→ TASK GOAL
From the data underneath, reproduce exactly the stretch that begins at the line with "Our target was" and ends after the line with "Predicted starting complex, target".

[Records contained in a dataset]
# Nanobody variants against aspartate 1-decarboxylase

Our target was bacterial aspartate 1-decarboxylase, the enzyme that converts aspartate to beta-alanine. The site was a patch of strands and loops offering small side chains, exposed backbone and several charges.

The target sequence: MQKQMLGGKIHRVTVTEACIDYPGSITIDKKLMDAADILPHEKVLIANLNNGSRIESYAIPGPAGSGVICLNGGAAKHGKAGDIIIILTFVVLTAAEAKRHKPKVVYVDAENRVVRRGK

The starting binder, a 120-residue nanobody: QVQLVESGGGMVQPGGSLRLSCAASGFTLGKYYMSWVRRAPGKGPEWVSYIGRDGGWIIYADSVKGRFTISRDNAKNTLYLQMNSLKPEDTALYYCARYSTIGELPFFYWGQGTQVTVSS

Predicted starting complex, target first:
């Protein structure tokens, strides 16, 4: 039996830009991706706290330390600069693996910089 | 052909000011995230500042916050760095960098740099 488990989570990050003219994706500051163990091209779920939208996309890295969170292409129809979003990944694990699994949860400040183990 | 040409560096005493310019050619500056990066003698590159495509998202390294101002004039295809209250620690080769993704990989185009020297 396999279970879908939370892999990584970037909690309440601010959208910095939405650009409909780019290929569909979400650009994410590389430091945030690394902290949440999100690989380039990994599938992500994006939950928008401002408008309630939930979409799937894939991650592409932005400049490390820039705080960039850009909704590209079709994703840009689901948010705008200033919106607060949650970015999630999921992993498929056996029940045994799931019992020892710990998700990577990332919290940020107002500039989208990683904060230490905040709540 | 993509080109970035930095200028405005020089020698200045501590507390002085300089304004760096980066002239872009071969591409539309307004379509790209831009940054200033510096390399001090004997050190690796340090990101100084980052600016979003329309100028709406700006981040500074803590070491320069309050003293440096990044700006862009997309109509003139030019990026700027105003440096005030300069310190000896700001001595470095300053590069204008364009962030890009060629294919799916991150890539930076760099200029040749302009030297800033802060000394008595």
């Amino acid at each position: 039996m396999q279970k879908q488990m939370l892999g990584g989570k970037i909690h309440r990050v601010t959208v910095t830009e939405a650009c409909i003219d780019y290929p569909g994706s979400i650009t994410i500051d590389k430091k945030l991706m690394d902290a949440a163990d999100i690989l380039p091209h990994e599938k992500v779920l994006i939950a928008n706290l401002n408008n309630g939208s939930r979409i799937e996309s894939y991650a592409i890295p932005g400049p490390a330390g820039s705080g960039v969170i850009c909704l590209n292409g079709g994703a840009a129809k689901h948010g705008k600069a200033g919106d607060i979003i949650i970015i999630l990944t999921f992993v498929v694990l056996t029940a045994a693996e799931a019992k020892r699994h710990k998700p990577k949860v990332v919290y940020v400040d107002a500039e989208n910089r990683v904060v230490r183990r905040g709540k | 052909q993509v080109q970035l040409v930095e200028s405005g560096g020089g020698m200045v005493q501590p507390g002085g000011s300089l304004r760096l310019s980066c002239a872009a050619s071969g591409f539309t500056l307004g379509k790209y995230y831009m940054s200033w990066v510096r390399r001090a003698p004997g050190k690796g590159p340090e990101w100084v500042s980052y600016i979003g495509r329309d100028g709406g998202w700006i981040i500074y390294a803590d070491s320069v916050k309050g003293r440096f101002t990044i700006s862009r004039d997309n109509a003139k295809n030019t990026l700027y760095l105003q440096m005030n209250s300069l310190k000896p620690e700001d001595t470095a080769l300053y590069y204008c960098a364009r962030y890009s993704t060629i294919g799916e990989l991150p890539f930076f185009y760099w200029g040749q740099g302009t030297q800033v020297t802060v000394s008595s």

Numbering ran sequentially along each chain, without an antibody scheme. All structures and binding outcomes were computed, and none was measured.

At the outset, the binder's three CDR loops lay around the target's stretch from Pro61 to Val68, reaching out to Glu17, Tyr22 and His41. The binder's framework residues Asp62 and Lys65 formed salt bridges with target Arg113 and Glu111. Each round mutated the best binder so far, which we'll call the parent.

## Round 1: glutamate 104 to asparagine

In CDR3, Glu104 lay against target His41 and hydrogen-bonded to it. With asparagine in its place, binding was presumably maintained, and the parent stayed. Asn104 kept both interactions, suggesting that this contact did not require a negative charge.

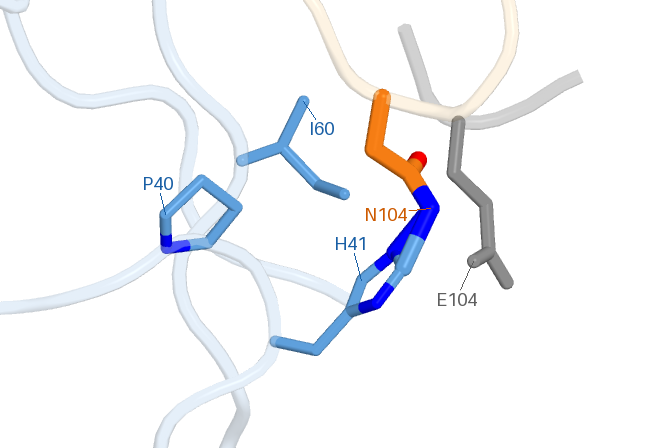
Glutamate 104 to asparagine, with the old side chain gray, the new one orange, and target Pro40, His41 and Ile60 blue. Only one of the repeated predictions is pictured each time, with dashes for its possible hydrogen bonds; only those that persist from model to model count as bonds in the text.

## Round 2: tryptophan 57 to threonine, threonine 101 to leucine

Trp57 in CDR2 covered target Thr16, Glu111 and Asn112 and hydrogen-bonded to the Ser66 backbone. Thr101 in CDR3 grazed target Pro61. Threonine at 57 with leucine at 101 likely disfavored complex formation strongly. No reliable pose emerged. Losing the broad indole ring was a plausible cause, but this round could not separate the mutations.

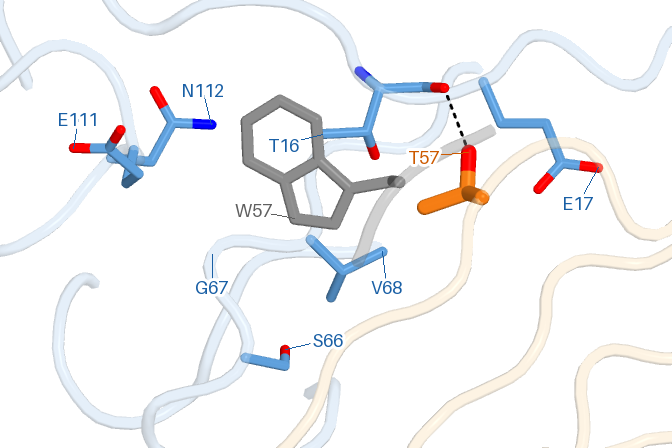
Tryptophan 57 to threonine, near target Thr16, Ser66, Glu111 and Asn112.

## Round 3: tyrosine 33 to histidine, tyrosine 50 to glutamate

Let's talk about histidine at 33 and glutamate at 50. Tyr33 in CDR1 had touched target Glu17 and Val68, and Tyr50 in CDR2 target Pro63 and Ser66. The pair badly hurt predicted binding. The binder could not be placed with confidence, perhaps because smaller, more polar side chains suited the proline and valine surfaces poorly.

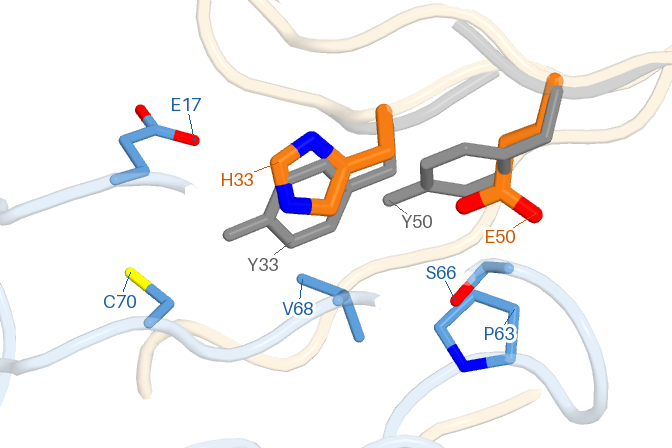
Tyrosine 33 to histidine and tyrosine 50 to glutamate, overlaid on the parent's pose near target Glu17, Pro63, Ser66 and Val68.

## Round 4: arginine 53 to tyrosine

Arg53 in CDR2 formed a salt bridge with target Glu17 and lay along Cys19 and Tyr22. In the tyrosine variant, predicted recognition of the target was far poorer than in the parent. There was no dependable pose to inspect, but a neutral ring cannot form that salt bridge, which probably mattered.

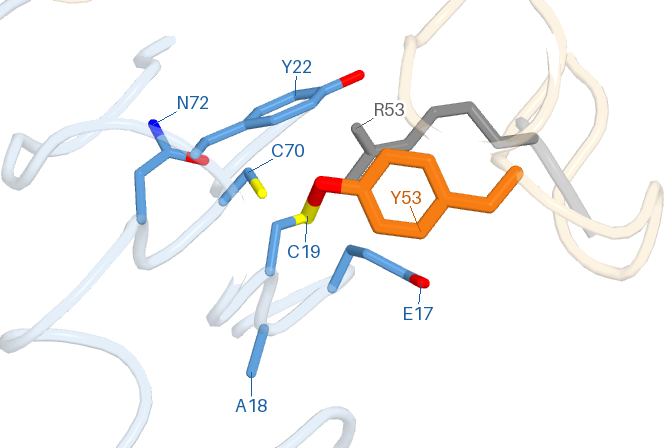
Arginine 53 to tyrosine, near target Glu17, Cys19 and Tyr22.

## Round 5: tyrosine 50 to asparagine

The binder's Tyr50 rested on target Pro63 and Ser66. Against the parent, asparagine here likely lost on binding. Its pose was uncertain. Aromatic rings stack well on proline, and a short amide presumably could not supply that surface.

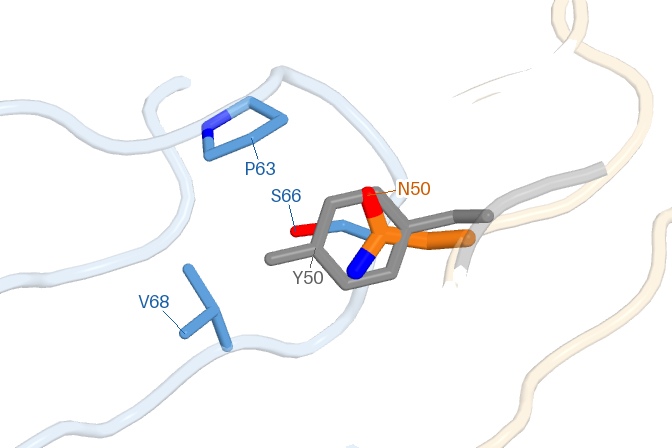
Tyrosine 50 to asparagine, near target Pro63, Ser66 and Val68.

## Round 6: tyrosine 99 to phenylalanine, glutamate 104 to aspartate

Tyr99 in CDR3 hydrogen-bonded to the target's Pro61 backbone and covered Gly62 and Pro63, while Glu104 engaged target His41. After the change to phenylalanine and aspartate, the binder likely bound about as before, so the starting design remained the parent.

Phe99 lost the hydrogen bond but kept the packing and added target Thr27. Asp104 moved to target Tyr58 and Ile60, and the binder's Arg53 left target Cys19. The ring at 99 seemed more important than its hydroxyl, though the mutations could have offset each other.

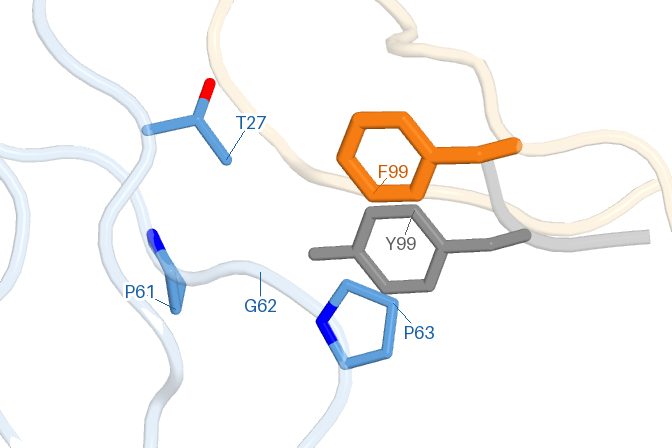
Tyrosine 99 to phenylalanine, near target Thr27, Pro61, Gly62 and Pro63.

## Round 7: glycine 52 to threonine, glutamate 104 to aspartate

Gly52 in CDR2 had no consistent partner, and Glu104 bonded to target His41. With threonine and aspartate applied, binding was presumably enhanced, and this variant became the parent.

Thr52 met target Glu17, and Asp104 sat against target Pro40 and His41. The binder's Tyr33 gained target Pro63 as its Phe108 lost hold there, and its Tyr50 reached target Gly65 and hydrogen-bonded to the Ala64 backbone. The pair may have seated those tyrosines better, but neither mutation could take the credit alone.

→ SOLUTION TO THE PROBLEM
Our target was bacterial aspartate 1-decarboxylase, the enzyme that converts aspartate to beta-alanine. The site was a patch of strands and loops offering small side chains, exposed backbone and several charges.

The target sequence: MQKQMLGGKIHRVTVTEACIDYPGSITIDKKLMDAADILPHEKVLIANLNNGSRIESYAIPGPAGSGVICLNGGAAKHGKAGDIIIILTFVVLTAAEAKRHKPKVVYVDAENRVVRRGK

The starting binder, a 120-residue nanobody: QVQLVESGGGMVQPGGSLRLSCAASGFTLGKYYMSWVRRAPGKGPEWVSYIGRDGGWIIYADSVKGRFTISRDNAKNTLYLQMNSLKPEDTALYYCARYSTIGELPFFYWGQGTQVTVSS

Predicted starting complex, target first:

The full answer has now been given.